Factoring: Is It Always About the Account Debtor?

We all know that factoring has been around for ages and due to the recent changes in the economy its popularity has increased dramatically. With financial institutions constricting credit to businesses, the increased demand for cash flow has created an opportunity for the asset based lending industry especially for invoice factoring companies. Just type “invoice factoring” or “accounts receivable financing” into your favorite internet search engine and you will find pages of company listings and articles related to this topic.

Factoring Company Competition

Along with this newly found popularity, competition within the industry has increased and everyone wants to make a deal. Common slogans are,

“Same day funding since we base our approval on your client’s credit,” or “Even if your credit is poor, we can still get you funded.”

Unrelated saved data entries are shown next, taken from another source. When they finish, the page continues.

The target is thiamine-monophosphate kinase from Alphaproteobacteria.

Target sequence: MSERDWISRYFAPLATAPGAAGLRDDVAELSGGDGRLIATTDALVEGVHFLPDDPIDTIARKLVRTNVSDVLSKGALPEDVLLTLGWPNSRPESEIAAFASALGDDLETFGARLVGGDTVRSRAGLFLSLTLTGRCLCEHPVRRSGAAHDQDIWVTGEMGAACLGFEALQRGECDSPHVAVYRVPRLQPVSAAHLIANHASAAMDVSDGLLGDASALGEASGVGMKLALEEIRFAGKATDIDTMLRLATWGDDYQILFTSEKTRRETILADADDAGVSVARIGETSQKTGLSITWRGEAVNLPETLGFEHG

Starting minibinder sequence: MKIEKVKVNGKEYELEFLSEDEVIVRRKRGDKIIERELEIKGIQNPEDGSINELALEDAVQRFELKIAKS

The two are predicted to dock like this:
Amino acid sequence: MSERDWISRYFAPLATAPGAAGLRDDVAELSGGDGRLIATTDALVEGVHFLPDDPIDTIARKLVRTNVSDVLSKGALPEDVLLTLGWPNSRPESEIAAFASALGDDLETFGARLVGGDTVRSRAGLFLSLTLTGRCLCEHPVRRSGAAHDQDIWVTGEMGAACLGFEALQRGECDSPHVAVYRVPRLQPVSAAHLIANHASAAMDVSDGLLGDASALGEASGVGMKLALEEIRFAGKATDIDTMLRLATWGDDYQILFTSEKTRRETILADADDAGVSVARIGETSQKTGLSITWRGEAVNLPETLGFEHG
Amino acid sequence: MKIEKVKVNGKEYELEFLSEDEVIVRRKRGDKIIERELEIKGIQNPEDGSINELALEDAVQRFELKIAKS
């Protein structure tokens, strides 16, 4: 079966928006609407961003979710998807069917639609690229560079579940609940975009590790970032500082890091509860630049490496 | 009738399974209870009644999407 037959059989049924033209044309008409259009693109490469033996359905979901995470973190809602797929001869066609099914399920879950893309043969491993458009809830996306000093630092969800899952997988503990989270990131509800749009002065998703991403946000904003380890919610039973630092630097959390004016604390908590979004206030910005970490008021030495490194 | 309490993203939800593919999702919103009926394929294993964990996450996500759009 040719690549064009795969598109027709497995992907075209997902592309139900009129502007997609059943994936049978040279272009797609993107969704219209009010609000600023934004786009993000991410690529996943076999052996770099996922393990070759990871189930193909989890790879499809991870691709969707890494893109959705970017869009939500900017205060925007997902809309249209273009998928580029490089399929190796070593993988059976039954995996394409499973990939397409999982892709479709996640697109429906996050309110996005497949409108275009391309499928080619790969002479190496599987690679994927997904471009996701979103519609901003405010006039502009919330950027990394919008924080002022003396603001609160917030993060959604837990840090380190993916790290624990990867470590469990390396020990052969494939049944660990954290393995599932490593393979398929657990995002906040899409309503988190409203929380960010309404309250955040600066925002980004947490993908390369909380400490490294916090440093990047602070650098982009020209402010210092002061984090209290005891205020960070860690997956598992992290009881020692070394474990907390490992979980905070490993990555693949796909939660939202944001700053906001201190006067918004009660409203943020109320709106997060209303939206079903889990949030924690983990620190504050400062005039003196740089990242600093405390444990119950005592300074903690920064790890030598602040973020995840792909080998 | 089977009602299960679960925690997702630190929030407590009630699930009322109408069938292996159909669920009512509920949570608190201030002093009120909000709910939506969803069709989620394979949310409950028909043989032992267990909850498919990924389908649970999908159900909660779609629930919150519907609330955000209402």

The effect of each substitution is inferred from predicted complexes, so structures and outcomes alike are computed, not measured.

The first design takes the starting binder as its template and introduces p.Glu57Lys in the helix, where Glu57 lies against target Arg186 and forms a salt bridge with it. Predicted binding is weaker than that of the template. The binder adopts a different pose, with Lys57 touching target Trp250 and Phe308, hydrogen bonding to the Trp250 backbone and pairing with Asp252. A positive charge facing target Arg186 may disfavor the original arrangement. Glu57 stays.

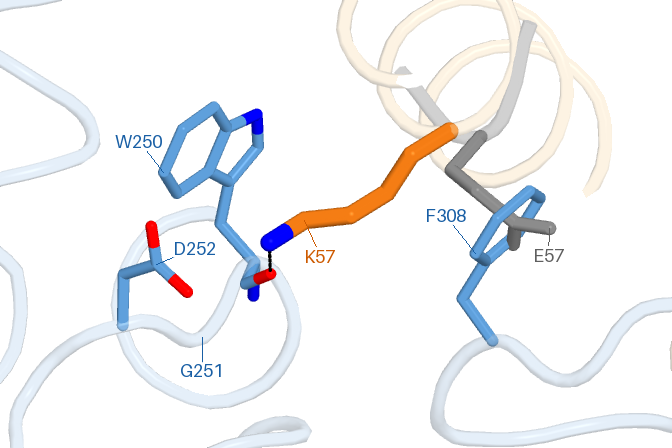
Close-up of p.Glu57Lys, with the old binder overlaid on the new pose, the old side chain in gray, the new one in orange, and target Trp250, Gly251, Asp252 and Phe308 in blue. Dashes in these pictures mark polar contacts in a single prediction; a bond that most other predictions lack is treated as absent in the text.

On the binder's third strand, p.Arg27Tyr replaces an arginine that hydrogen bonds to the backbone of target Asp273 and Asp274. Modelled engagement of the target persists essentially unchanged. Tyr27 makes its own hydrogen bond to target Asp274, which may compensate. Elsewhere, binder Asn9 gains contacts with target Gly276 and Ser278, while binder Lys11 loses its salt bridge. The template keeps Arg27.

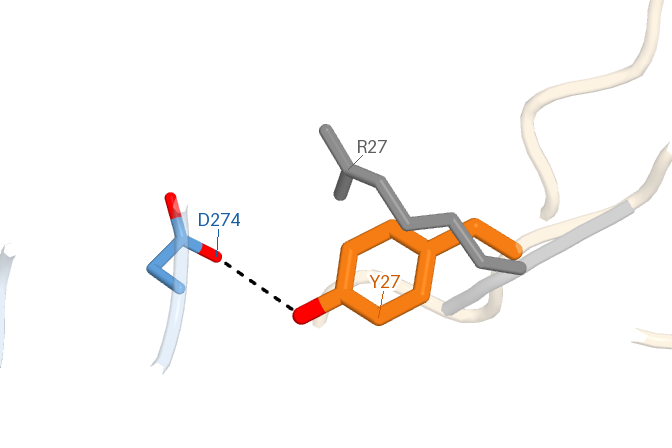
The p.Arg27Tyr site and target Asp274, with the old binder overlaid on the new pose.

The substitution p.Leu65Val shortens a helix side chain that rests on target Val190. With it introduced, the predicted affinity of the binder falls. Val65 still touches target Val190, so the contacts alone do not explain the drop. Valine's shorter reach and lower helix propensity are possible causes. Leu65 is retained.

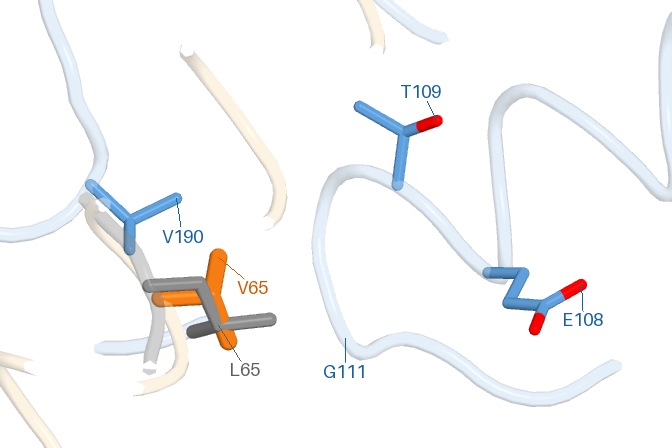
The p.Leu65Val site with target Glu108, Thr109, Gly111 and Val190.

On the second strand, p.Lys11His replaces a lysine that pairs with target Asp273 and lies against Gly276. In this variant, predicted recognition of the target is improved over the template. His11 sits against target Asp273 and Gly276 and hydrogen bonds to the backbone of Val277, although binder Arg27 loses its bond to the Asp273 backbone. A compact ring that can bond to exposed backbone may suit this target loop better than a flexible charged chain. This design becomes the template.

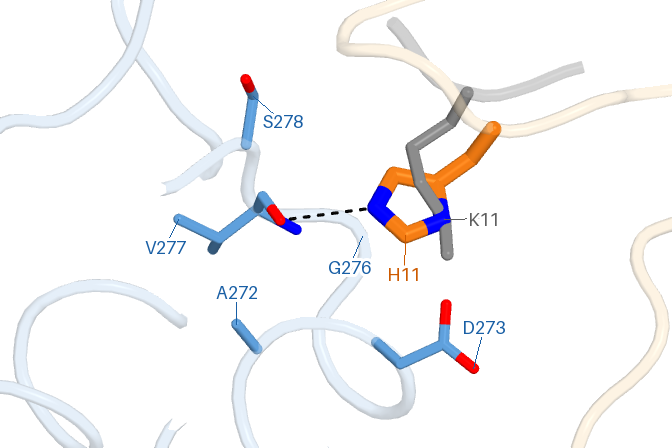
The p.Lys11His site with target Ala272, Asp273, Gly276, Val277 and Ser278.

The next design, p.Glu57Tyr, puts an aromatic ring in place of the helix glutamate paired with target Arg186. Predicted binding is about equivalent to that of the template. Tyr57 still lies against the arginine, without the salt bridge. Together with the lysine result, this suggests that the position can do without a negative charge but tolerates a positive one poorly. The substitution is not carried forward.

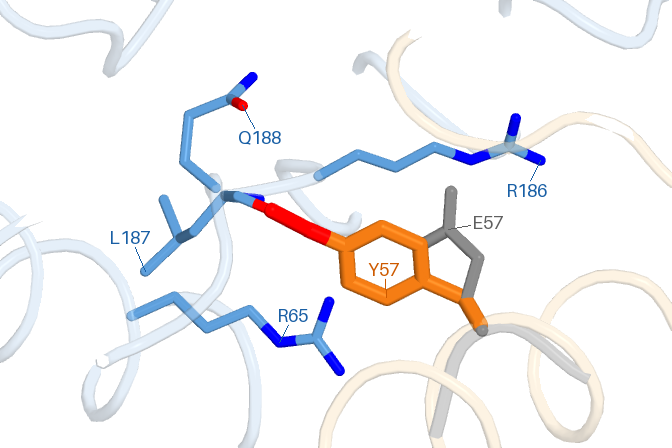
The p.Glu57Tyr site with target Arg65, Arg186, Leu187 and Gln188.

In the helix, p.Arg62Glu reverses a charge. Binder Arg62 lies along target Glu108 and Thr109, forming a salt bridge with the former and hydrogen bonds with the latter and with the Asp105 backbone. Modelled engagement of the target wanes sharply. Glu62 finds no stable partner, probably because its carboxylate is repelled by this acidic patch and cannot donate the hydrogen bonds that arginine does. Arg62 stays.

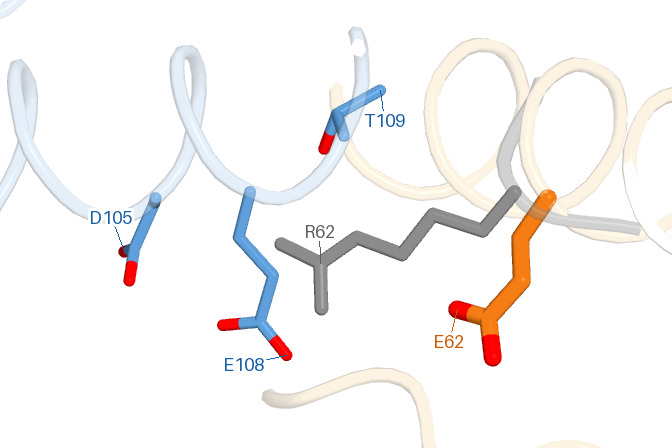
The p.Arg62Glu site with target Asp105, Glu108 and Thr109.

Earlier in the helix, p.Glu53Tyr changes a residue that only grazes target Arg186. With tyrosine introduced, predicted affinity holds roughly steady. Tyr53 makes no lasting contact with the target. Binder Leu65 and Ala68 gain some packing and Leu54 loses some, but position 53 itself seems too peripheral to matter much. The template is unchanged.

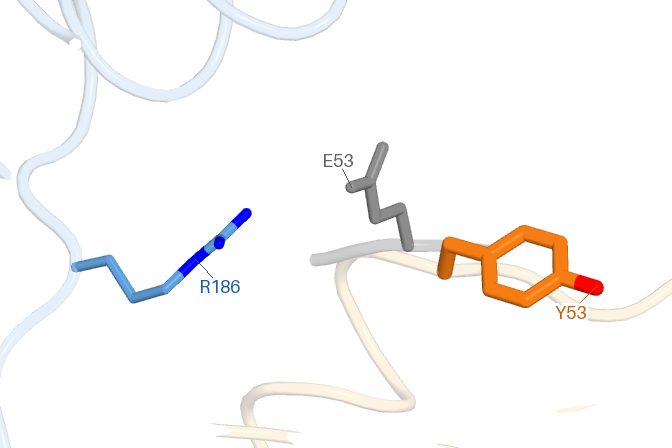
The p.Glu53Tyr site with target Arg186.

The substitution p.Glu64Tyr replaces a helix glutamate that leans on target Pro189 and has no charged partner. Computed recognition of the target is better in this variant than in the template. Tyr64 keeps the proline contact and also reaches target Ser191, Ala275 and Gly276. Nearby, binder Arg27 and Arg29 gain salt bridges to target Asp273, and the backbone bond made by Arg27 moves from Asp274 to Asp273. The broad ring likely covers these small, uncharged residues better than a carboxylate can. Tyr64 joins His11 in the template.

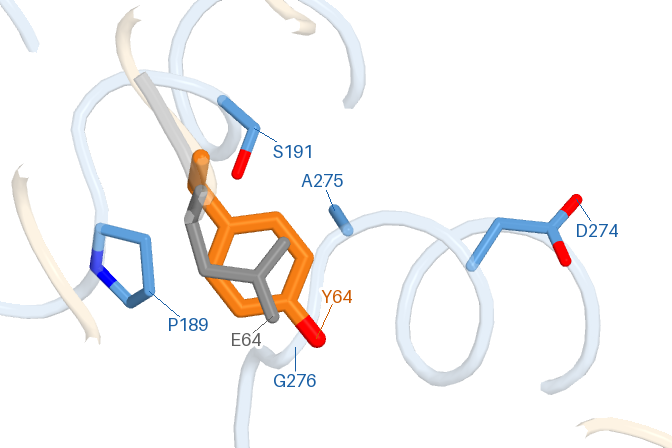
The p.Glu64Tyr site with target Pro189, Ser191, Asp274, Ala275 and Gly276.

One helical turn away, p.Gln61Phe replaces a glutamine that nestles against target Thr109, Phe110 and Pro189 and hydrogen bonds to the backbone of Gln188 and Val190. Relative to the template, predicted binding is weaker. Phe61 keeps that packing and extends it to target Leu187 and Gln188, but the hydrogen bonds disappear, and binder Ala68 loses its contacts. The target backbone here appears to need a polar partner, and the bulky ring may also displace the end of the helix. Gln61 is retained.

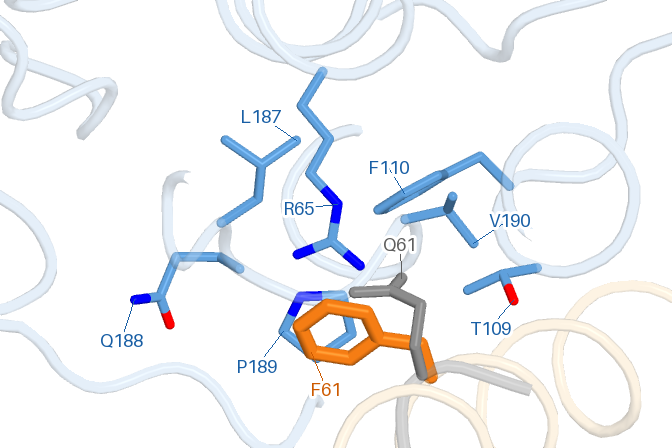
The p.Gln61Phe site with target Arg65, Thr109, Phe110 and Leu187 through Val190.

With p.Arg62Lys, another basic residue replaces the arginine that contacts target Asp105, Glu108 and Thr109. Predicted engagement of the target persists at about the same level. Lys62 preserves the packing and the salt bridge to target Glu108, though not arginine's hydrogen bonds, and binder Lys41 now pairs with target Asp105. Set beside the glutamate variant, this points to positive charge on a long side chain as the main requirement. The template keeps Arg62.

Conventional wisdom within the factoring industry has always stressed that deals of this nature can be funded since it’s the client’s customer (otherwise known as the account debtor) that will actually be paying the factoring company. For example, a small consulting firm with little or no credit can get funded as long as their customer is creditworthy.

While much of this long standing rule is true, should all the focus of your due diligence be solely on the account debtor?

Providing Factoring Services In Today’s Economy

As I mentioned earlier, the same current economic climate that has created opportunities within the asset based lending industry can also be your worst enemy. Unfortunately, many businesses needing factoring services have taken some tremendous hits over the last few years. We have seen industry declines in apparel, transportation, manufacturing and staffing to name a few.

If your prospect is in a declining industry and sales have slowed, generally, some bad things start to occur. Unless they have sufficient cash reserves (which most don’t otherwise they would not be calling you) vendor payments get pushed back, payroll may be late and taxes go unpaid. Many times your prospect may need factoring just to stay afloat until the inevitable happens and you are left holding the bag.

Dealing with a client who has just declared bankruptcy is the last place where you want to be as a factor. I am not a lawyer and if you ever find yourself in this position, I would suggest that you consult one as soon as possible.

Reducing Factoring Risks

While there are no exact formulas for you to avoid risky clients, there are several steps you can take in your due diligence to mitigate your risk and limit your exposure:

* Run current credit reports on your factoring prospect. There are numerous credit reporting agencies you can utilize that will provide as little or much as your budget can afford.

* Gather the most current quarterly and year-end financial reports available. If the client has audited financial statements, read the auditors notes to the financial statements. Also, look for trends on both the balance sheet and well as the profit and loss.

* Request the last two years of business tax returns for both the federal and state returns including payroll tax filings. If necessary, also request personal returns of the owner and or majority shareholders.

* Check with the state where the business is domiciled to see if they are in “Good Standing.” If a business is not in “Good Standing” or “Suspended” it usually indicates they are delinquent with their annual reporting requirements, have not paid their taxes, or have some other form of dispute with the state.

* If the prospect is required to maintain a license to conduct his or her trade, check with the local licensing board to see the license is current. If the license is suspended, you may not have a valid claim against the debtor or in the event of a dispute.

* Run a UCC-1 search to see if there are any liens against the business. This is extremely important since you as the factor will always want to be in first position on all collateral. In some cases there may be another UCC-1 financing statement already in place. This is not necessarily a negative indicator as the prospect may have an existing loan with a bank or equipment financing with another lender. In some cases the other secured party may subordinate their filing to allow you to be in first position on the prospect’s accounts receivable.

These are just a few basic steps you can take when performing due diligence on your prospect. Every deal is unique and your due diligence may vary according to the type of prospect and the industry in which they participate. Remember, no matter how well your Factoring Agreement between your prospect and you is written, as Benjamin Franklin so correctly stated, “An ounce of prevention is worth a pound of cure.”